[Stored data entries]
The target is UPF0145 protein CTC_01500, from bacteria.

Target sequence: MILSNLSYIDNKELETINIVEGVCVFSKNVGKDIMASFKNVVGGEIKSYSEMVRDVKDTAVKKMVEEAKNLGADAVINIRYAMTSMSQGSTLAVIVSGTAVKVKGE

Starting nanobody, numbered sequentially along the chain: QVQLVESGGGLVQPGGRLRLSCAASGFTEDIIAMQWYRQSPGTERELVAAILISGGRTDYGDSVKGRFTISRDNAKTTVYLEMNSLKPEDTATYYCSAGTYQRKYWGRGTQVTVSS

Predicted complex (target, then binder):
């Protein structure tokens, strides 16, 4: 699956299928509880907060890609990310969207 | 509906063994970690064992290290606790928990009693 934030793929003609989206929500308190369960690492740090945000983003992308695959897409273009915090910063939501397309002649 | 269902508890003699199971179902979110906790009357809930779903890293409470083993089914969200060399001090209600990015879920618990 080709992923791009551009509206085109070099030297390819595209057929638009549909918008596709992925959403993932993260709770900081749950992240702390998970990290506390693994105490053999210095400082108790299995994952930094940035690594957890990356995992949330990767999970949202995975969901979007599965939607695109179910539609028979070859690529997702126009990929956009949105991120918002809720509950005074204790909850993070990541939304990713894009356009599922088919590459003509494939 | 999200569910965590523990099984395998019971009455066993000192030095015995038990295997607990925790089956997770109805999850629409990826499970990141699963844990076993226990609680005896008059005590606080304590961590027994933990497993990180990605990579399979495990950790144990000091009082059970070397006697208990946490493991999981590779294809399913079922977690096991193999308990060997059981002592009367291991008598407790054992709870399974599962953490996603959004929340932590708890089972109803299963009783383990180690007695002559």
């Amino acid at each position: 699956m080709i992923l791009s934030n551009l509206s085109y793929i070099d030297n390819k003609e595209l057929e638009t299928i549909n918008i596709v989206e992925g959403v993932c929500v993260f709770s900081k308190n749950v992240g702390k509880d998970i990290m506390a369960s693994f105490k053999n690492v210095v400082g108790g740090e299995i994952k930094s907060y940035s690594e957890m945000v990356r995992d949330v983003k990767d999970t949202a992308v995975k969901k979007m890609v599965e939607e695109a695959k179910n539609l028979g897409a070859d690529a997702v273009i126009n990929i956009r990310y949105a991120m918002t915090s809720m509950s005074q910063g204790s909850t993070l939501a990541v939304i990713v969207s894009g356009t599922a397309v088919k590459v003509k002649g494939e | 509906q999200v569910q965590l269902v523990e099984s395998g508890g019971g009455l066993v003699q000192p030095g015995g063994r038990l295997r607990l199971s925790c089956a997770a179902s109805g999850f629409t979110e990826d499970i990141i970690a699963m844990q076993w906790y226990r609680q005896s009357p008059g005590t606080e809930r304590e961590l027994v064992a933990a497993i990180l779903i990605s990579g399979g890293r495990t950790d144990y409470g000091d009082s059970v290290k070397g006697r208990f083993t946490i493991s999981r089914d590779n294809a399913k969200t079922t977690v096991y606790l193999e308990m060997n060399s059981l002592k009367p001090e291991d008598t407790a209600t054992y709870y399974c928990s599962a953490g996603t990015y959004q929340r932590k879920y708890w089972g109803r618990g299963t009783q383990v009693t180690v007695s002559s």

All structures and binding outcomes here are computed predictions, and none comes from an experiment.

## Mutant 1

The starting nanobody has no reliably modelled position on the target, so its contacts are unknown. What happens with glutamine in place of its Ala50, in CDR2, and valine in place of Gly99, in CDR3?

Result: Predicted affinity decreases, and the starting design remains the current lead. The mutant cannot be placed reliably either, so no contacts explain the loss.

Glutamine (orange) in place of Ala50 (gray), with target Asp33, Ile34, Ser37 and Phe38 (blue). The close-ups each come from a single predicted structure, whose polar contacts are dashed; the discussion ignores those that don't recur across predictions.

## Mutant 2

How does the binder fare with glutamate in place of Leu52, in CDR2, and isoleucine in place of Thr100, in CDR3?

◆ Your objective ◆
Report how many lines of the entries hold the string "nanobody". Provide the number alone.

◆ Reply to the exercise ◆
2